On April 17, 2023, the New Jersey Department of Environmental Protection (NJDEP) announced the final adoption of regulations to implement New Jersey’s landmark EJ Law.

“The EJ Law and implementing rules are the first in the nation aimed at reducing pollution in historically overburdened communities and communities of color that have been subjected to a disproportionately high number of environmental and public health stressors,” according to a press release issued by New Jersey Governor Phil Murphy.

Under the EJ rules, when proposing to locate certain pollution-generating facilities in an overburdened community, an applicant must prepare an EJ impact statement and engage directly with members of the proposed host community by hosting a public hearing.
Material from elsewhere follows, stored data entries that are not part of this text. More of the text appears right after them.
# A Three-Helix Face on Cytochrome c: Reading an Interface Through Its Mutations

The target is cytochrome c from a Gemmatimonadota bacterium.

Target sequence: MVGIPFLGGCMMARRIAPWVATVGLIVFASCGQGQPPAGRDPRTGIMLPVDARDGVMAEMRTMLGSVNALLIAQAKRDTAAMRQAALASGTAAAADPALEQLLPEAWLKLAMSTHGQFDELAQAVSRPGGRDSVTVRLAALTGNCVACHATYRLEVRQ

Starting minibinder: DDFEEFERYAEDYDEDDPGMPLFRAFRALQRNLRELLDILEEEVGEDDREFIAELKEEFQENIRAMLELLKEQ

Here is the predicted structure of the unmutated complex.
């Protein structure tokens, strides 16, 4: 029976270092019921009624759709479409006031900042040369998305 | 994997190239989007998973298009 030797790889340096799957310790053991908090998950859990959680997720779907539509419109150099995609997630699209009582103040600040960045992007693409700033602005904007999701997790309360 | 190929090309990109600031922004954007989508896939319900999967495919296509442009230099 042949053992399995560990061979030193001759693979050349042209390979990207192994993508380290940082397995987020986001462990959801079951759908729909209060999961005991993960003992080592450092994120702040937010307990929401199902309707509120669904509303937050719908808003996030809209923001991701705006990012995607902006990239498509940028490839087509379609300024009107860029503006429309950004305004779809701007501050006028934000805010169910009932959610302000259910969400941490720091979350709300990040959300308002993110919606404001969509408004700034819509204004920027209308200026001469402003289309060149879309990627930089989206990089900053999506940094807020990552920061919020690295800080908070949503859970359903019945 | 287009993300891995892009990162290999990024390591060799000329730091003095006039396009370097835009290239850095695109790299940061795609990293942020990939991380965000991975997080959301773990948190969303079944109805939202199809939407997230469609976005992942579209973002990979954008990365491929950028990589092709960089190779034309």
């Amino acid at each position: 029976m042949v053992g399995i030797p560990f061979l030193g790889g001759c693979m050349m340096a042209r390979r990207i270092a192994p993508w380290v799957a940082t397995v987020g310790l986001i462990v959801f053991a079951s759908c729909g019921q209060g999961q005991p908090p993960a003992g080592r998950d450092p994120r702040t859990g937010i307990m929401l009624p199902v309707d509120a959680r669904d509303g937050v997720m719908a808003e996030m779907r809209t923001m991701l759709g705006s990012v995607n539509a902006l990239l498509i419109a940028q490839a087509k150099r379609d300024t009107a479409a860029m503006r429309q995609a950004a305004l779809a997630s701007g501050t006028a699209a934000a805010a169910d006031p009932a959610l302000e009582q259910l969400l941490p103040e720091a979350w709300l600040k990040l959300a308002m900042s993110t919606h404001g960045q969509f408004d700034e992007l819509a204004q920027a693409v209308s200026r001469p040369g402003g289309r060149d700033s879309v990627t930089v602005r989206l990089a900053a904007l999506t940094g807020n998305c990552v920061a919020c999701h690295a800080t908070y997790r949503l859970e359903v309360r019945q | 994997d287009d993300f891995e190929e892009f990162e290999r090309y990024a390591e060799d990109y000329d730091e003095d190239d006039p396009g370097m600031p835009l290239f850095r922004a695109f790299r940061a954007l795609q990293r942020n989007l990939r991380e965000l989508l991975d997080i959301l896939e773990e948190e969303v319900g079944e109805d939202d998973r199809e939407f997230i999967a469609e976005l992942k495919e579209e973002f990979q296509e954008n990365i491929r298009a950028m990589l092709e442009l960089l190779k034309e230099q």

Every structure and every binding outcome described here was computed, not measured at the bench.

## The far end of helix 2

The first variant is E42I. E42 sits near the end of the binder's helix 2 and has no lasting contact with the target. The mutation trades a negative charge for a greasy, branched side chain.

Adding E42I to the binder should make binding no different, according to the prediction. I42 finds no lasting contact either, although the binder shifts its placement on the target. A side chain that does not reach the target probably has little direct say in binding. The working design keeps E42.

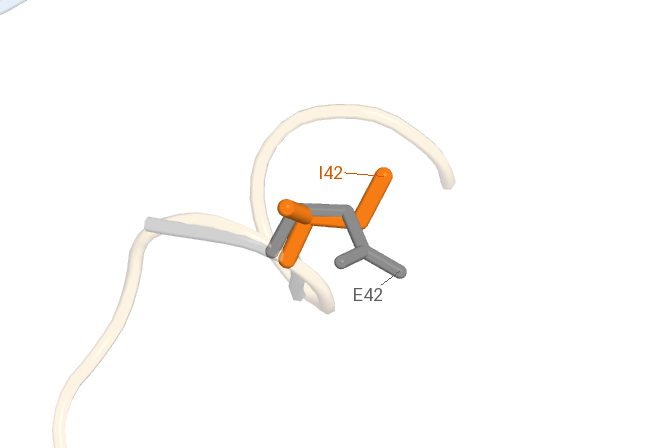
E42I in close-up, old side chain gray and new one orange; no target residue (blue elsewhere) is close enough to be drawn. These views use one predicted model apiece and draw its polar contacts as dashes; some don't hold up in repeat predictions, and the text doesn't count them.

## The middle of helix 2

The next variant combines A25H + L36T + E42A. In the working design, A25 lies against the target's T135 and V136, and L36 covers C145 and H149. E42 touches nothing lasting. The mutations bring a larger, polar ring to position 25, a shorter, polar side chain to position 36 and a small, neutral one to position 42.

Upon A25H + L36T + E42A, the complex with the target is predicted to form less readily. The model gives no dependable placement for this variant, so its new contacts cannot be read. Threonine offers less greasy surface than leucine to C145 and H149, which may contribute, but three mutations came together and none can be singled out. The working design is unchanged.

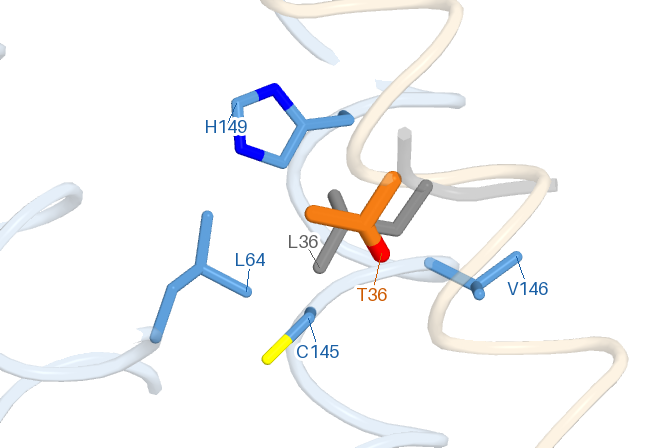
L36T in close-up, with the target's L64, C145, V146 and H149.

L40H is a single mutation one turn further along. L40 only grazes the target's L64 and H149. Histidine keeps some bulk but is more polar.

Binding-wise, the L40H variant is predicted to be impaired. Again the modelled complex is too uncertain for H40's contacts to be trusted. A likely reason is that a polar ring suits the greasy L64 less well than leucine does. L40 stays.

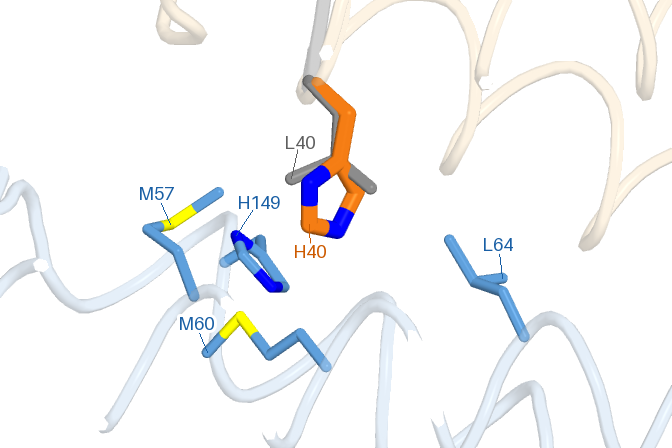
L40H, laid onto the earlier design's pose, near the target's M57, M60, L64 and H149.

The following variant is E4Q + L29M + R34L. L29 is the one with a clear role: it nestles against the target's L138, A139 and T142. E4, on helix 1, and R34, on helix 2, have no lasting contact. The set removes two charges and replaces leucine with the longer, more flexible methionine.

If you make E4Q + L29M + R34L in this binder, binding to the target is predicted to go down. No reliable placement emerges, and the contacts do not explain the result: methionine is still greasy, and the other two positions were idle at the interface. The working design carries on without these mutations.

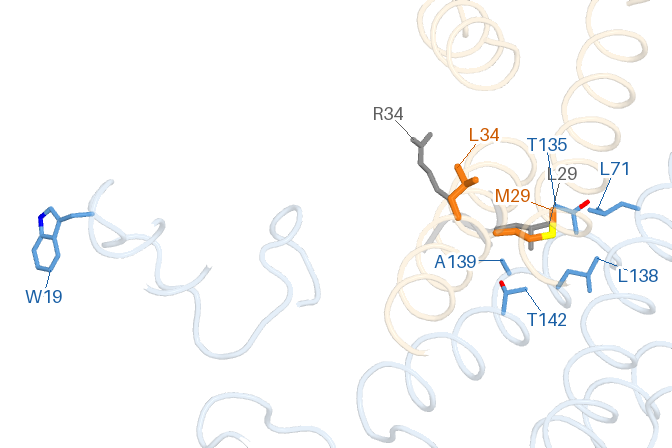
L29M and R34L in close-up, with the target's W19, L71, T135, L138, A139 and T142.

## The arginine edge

The applicant must also collect all public comments and respond to them in writing.

The NJDEP will then evaluate whether pollution from the proposed facility would cause or contribute to environmental and public health stressors at levels disproportionate to those in less burdened communities. The EJ rules require permit applicants to avoid and minimize such stressors, including through the use of added pollution control technology. If disproportionate impacts aren’t avoidable, certain new facilities could be limited, or existing facilities could be subject to additional permit conditions that reduce environmental and public health stressors affecting the community.

There are eight types of facilities covered by the NJDEP EJ rules:

  1. Major sources of air pollution, such as gas-fired power plants and cogeneration facilities;
  2. Resource recovery facilities or incinerators;
  3. Sludge processing facilities, combustors, or incinerators;
  4. Sewage treatment plants with a capacity of more than 50 million gallons per day;
  5. Transfer stations or other solid waste facilities or recycling facilities intending to receive at least 100 tons of recyclable material per day;
  6. Scrap metal facilities;
  7. Landfills, including landfills that accept ash, construction or demolition debris, or solid waste; and
  8. Medical waste incinerators, except those attendant to hospitals and universities.

“Significantly, the public hearing and EJS requirements pertain not only to new permit applications but also to permit renewals for existing facilities,” advises a Day Pitney LLP article in Lexology.

New Jersey’s EJ actions follow other states that have enacted EJ regulations, including California, Oregon, and New York.